Photo credit: Anisha Rachel Oommen & Aysha Tanya

With no more than six lines, and most recipes not crossing three, it looks deceptively easy to the inexperienced cook. However, only when you have dived into the deep end, do you realise that the recipe expects a certain amount of expertise. Time specifications – forget flame adjustments – are completely overlooked. The assumption is that if you’re making a chicken and apricot curry, you already know to cook your onions on low till they turn colour.

The chicken with apricots is the first recipe we attempt and of the three dishes from the book we tested, it was most familiar to us in terms of taste. Delicious, and both spicy and sweet, it came together easily despite a long list of ingredients. The second recipe, the Cauliflower Foogath, looked completely unpromising. The weak link in the book, we imagined. How could sliced onions, coconut milk – or “coconut juice” as it is called – and cauliflower, make a dish that is so simple that it is almost suspect? However, the resulting dish was a pleasant and delicious surprise.

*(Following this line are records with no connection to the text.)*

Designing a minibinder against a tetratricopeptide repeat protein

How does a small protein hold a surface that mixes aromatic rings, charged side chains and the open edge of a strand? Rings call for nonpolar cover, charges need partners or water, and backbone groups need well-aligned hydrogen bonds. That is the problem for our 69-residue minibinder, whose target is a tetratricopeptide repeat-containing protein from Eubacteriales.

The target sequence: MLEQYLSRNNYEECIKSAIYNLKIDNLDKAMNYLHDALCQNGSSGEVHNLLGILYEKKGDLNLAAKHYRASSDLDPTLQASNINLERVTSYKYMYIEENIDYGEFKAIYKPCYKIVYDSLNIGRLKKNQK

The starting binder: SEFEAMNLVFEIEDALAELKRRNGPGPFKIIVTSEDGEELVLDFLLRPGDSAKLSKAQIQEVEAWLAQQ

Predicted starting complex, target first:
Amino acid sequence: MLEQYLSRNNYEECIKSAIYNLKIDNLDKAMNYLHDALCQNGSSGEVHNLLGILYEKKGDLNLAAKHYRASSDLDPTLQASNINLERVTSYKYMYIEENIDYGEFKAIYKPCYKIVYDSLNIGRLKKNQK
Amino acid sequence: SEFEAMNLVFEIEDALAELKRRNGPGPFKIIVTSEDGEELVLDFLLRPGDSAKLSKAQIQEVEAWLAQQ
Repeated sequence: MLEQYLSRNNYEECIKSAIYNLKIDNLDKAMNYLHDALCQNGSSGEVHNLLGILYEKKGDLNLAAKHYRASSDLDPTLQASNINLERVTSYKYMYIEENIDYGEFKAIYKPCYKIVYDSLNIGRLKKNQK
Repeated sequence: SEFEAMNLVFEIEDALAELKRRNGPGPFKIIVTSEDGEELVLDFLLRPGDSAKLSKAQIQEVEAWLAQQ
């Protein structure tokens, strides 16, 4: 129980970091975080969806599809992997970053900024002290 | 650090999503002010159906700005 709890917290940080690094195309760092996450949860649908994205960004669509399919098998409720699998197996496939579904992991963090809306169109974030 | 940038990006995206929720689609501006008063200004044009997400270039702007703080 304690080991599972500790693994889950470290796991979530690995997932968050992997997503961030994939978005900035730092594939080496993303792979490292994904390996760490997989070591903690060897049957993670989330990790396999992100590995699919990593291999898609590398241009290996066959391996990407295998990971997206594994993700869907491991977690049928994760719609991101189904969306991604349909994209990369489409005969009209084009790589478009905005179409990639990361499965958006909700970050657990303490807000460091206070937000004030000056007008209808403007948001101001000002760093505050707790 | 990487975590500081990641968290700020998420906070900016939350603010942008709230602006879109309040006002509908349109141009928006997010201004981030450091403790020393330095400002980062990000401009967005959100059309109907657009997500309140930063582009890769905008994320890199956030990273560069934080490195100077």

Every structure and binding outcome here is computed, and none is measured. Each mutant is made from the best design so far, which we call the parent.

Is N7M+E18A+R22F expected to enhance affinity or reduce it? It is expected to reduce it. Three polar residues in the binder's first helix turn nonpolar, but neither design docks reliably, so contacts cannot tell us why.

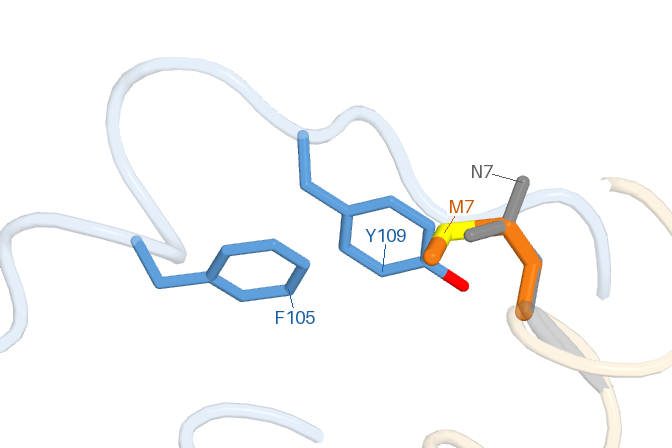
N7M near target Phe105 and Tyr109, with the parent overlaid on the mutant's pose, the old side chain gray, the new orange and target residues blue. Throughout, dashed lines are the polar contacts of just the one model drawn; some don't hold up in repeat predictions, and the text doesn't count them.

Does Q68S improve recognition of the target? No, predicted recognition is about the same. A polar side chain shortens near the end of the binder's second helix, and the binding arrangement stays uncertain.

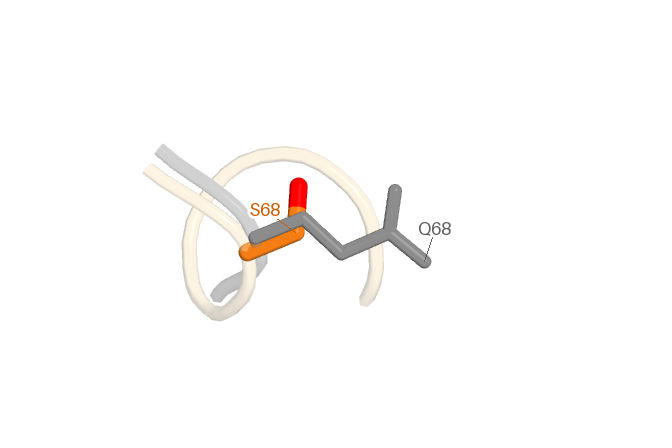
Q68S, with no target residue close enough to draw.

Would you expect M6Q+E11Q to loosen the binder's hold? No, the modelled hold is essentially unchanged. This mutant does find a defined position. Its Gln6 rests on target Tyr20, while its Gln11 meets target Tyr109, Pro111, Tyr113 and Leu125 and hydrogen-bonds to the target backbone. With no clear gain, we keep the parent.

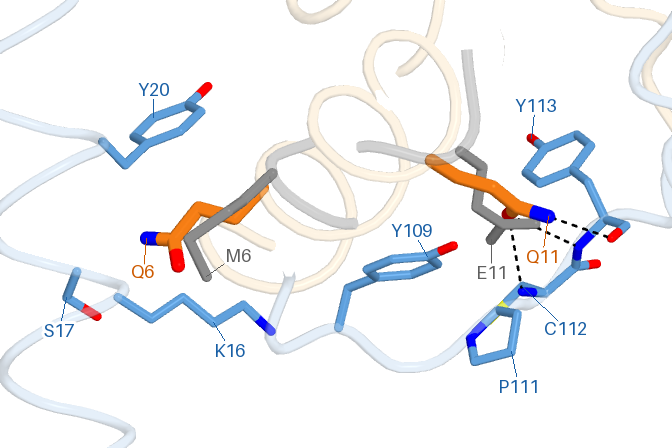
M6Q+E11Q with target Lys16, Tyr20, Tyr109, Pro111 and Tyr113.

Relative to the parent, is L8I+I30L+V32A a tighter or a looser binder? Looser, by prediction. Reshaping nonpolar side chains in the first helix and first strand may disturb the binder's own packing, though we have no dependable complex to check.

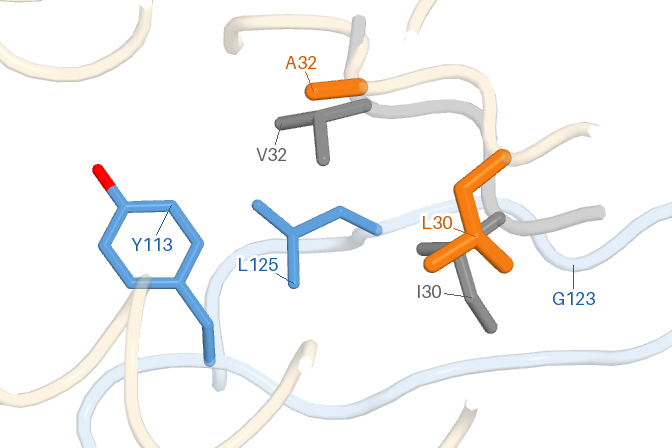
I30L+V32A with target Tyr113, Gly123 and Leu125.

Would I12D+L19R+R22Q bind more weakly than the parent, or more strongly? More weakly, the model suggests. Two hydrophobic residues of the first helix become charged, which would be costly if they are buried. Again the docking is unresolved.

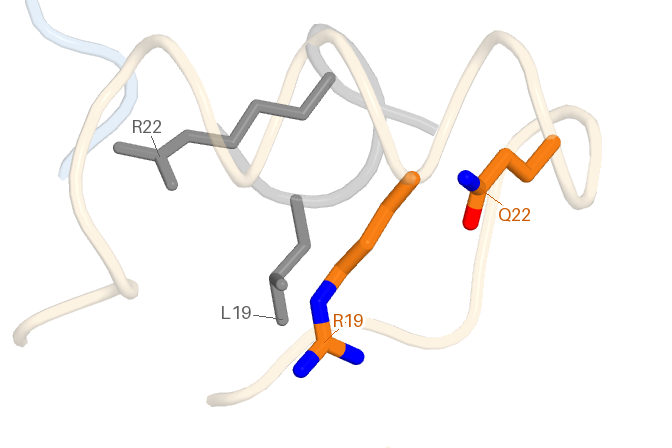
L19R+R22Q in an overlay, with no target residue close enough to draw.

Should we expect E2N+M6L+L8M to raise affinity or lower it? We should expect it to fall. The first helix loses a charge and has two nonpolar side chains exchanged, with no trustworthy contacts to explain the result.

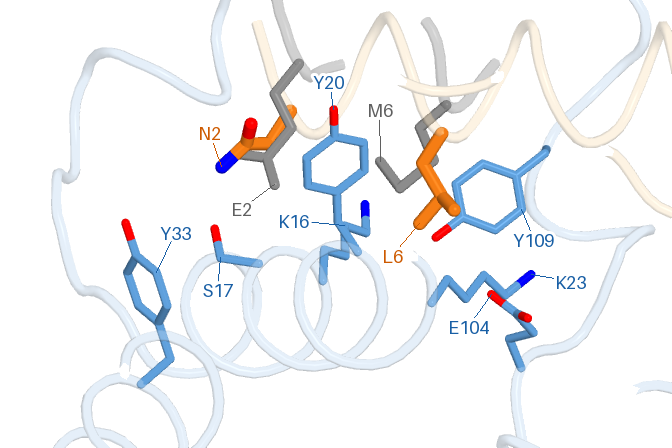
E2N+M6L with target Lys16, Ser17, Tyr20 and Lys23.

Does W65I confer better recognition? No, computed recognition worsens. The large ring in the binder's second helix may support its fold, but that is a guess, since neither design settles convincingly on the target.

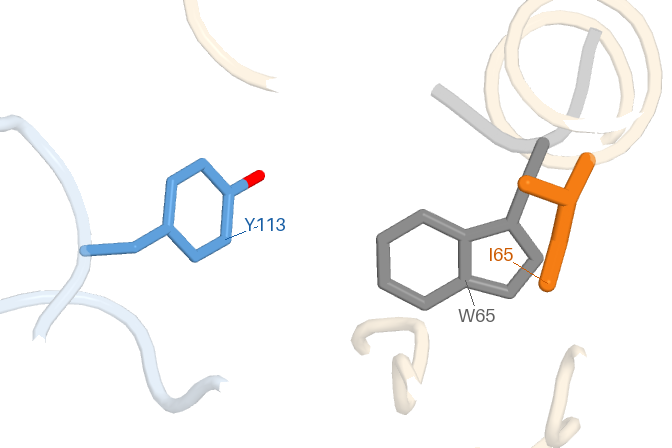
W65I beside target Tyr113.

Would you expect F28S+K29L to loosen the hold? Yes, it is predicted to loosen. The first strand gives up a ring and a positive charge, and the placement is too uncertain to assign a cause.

Ready to take on a bigger challenge, we opt for a sweet as our final recipe – coconut cake. Calling it a cake however, is a disservice to the dish. What it really is, is the squidgiest, richest coconut and rose flavoured fudge you could imagine. The recipe is, again, deceptively simple and would have been impossible to pull off if I didn’t have my mother, who has been an avid baker for the better part of three decades, by my side. The recipe doesn’t mention baking time or temperature, and neither does it mention the size of the tin you’re meant to bake it in.

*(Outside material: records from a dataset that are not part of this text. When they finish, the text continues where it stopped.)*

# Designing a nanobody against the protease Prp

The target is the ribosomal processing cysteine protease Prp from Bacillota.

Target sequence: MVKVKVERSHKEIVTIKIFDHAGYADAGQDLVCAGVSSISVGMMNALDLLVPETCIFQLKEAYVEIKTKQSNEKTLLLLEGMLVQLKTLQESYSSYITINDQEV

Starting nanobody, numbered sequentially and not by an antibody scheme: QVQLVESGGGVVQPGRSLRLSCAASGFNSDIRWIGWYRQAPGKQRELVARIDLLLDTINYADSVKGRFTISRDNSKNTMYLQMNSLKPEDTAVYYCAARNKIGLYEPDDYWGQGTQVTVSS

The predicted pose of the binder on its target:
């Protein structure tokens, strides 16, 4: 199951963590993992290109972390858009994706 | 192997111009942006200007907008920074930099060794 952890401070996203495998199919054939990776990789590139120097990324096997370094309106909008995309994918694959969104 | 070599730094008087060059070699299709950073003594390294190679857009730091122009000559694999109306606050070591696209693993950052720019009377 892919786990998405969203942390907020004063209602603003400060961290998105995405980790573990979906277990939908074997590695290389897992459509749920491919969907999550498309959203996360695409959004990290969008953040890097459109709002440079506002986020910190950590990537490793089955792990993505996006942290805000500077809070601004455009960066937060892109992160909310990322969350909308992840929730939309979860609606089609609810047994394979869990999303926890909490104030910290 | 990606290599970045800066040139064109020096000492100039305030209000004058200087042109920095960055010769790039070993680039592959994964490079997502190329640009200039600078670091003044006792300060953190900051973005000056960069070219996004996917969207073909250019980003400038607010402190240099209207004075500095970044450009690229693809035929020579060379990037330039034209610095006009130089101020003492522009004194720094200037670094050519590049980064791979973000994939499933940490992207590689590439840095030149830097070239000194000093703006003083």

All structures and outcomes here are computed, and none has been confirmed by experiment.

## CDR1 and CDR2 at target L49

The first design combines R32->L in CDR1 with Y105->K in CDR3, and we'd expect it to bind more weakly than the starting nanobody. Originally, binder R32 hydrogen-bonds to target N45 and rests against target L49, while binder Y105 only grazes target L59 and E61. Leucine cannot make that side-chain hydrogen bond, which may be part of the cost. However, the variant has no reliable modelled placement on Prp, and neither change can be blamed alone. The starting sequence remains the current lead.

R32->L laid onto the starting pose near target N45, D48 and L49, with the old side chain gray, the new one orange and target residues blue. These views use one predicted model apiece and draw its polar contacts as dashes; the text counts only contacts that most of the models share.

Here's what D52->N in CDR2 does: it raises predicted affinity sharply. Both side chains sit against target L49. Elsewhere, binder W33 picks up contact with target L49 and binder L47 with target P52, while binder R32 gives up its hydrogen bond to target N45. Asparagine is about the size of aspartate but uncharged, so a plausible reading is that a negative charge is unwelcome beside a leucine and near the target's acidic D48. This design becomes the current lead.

However, should you guess your way to safety, you will be rewarded beyond belief. Even as we put the batter into the oven, my mother said to me, “This is either going to be the best cake we’ve made, or an absolute disaster.” After 40 minutes, we took it out of the oven, and quickly cut ourselves a slice, too impatient to let it cool. One bite and my mother sank her head into her hands with sheer delight.

Cauliflower Foogath

Ingredients
1/2 kg cauliflower
2 large onions, sliced
1/2 coconut juice
1 tsp pepper powder
Salt to taste

Method
Fry the sliced onions in 2 tbsp oil, then add the florets and cook, adding the coconut juice. Lastly, add the pepper powder.